Work required: Search the records for the string "covers". Copy each line where it occurs.

Saved entries
--- START ---
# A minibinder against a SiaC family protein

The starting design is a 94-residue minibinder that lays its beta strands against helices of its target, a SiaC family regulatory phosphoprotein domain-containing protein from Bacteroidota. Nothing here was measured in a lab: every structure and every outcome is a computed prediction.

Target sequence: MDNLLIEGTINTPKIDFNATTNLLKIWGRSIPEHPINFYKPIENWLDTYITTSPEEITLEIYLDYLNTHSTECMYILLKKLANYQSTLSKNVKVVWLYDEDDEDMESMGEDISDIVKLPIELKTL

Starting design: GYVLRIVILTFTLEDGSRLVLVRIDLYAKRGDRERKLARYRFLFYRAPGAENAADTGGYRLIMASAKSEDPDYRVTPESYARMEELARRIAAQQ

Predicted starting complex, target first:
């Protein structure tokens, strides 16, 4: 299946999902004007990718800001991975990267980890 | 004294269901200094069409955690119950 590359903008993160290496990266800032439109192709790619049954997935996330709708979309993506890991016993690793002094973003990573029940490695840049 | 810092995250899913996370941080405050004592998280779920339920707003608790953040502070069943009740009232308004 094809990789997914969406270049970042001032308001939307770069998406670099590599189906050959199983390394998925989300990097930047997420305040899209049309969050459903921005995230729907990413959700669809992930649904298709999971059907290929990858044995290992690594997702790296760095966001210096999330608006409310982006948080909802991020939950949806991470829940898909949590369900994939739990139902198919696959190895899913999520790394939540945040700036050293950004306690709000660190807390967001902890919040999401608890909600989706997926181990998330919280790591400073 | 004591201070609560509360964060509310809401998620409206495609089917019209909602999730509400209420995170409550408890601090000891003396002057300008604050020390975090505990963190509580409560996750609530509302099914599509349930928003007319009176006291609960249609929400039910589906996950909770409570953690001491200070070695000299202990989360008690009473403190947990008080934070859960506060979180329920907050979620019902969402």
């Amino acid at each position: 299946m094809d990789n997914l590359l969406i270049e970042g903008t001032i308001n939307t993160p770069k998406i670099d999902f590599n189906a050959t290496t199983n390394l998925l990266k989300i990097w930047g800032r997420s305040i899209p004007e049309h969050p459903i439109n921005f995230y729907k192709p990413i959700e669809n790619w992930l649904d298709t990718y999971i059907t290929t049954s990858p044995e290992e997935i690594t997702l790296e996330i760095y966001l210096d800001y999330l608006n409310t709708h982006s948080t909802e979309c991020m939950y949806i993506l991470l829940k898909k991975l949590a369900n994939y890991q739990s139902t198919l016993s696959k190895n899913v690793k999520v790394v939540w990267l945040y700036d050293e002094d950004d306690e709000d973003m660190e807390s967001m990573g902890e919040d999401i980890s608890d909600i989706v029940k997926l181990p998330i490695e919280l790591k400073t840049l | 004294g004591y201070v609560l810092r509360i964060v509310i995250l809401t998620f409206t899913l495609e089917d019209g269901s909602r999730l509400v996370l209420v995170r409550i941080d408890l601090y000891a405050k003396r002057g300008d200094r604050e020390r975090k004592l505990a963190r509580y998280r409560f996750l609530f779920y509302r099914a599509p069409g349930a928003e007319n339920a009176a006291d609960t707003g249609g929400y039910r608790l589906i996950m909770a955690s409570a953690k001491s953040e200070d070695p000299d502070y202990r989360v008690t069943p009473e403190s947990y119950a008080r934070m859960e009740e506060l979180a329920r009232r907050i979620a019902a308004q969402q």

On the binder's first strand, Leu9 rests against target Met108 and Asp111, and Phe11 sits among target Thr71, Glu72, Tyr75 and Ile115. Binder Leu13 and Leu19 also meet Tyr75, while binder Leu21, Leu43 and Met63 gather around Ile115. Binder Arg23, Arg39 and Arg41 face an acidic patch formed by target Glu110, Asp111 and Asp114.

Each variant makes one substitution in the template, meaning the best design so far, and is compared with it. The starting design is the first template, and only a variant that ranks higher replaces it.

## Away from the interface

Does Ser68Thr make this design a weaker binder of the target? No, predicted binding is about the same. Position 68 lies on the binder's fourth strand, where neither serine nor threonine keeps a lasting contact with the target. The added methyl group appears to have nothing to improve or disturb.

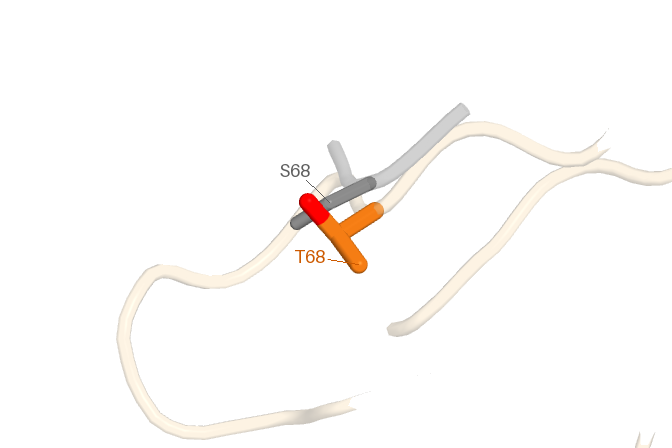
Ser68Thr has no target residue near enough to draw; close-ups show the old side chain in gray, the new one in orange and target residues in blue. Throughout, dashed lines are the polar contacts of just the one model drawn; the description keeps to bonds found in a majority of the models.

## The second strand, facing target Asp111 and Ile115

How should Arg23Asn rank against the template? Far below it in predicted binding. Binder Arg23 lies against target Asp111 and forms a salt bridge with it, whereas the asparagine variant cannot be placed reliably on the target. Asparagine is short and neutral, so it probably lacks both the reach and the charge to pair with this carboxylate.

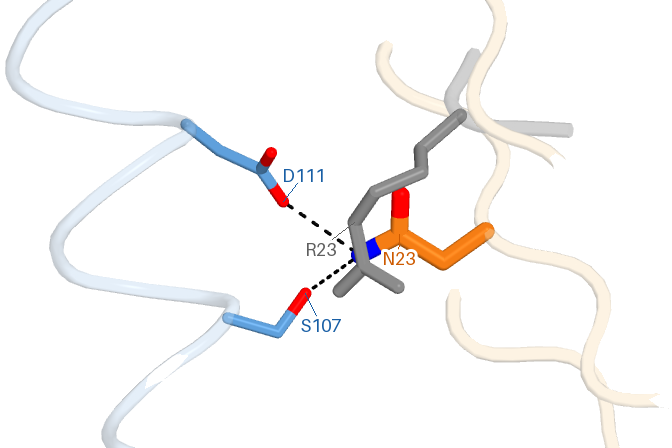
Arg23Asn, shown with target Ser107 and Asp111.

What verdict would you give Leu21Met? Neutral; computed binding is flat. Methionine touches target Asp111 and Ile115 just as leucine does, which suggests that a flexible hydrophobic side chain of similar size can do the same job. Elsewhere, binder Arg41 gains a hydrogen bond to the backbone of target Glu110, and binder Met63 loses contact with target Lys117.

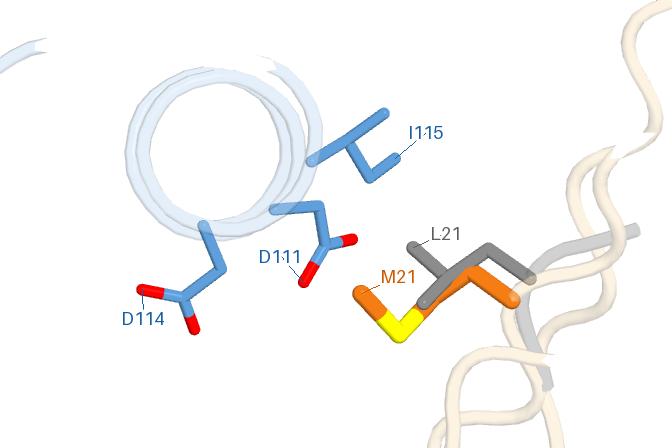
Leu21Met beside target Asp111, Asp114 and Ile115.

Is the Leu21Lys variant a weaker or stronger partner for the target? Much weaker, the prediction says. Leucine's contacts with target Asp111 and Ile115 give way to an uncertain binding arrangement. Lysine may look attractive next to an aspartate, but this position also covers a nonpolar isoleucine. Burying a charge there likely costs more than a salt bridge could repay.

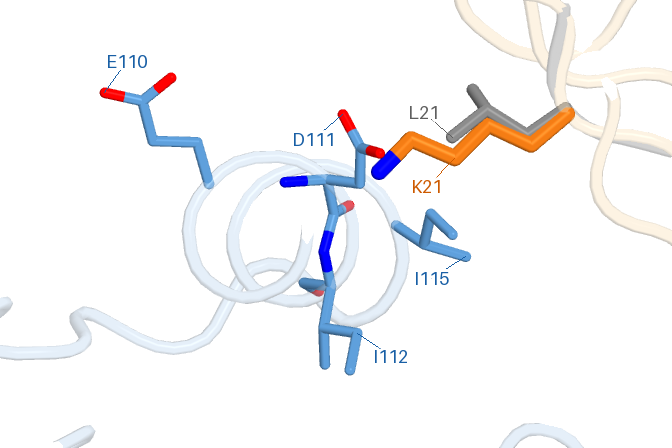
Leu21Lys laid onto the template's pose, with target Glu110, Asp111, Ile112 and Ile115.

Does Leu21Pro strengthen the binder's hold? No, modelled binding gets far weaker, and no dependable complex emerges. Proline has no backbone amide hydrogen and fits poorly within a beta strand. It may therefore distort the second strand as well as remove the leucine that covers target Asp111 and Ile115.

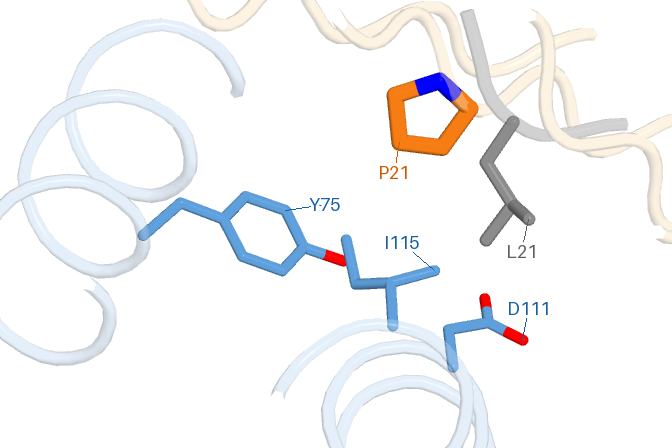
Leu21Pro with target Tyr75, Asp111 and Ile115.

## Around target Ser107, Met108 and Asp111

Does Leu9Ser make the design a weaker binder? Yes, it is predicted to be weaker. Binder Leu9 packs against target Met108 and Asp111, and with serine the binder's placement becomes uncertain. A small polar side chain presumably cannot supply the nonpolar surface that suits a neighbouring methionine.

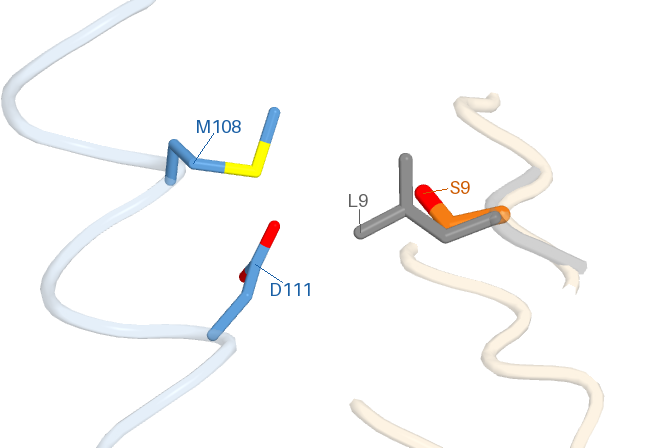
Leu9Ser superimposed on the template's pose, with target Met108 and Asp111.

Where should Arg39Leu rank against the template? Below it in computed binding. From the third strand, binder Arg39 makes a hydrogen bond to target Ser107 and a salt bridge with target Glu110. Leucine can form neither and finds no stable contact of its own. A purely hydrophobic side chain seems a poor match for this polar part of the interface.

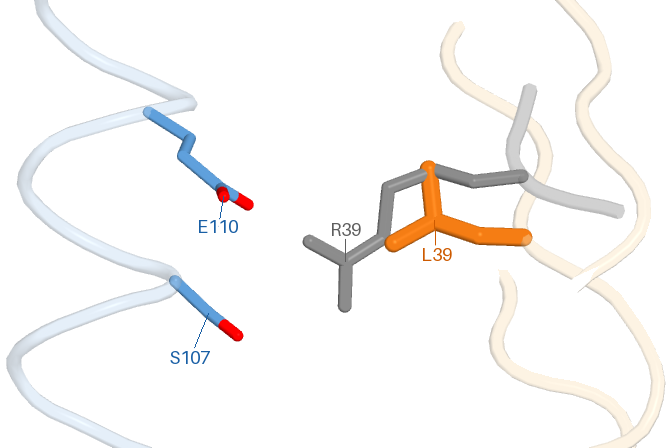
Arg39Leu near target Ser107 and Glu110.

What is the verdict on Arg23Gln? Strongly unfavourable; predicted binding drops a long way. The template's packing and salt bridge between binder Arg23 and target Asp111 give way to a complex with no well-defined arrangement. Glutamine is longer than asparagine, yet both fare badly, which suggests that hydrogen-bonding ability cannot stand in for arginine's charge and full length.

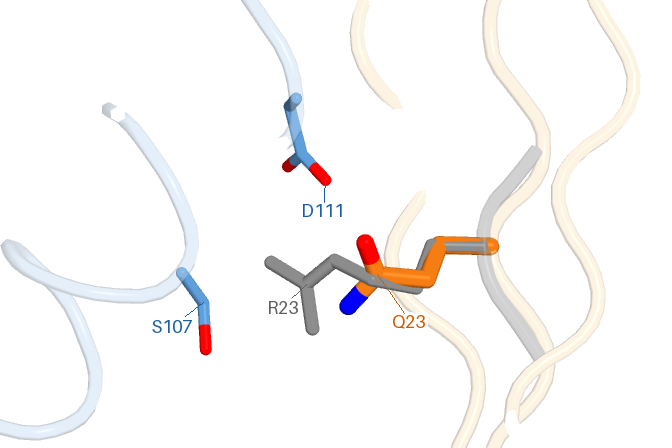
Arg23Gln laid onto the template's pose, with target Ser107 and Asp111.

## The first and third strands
--- END ---
Written answer:
Is the Leu21Lys variant a weaker or stronger partner for the target? Much weaker, the prediction says. Leucine's contacts with target Asp111 and Ile115 give way to an uncertain binding arrangement. Lysine may look attractive next to an aspartate, but this position also covers a nonpolar isoleucine. Burying a charge there likely costs more than a salt bridge could repay.
Does Leu21Pro strengthen the binder's hold? No, modelled binding gets far weaker, and no dependable complex emerges. Proline has no backbone amide hydrogen and fits poorly within a beta strand. It may therefore distort the second strand as well as remove the leucine that covers target Asp111 and Ile115.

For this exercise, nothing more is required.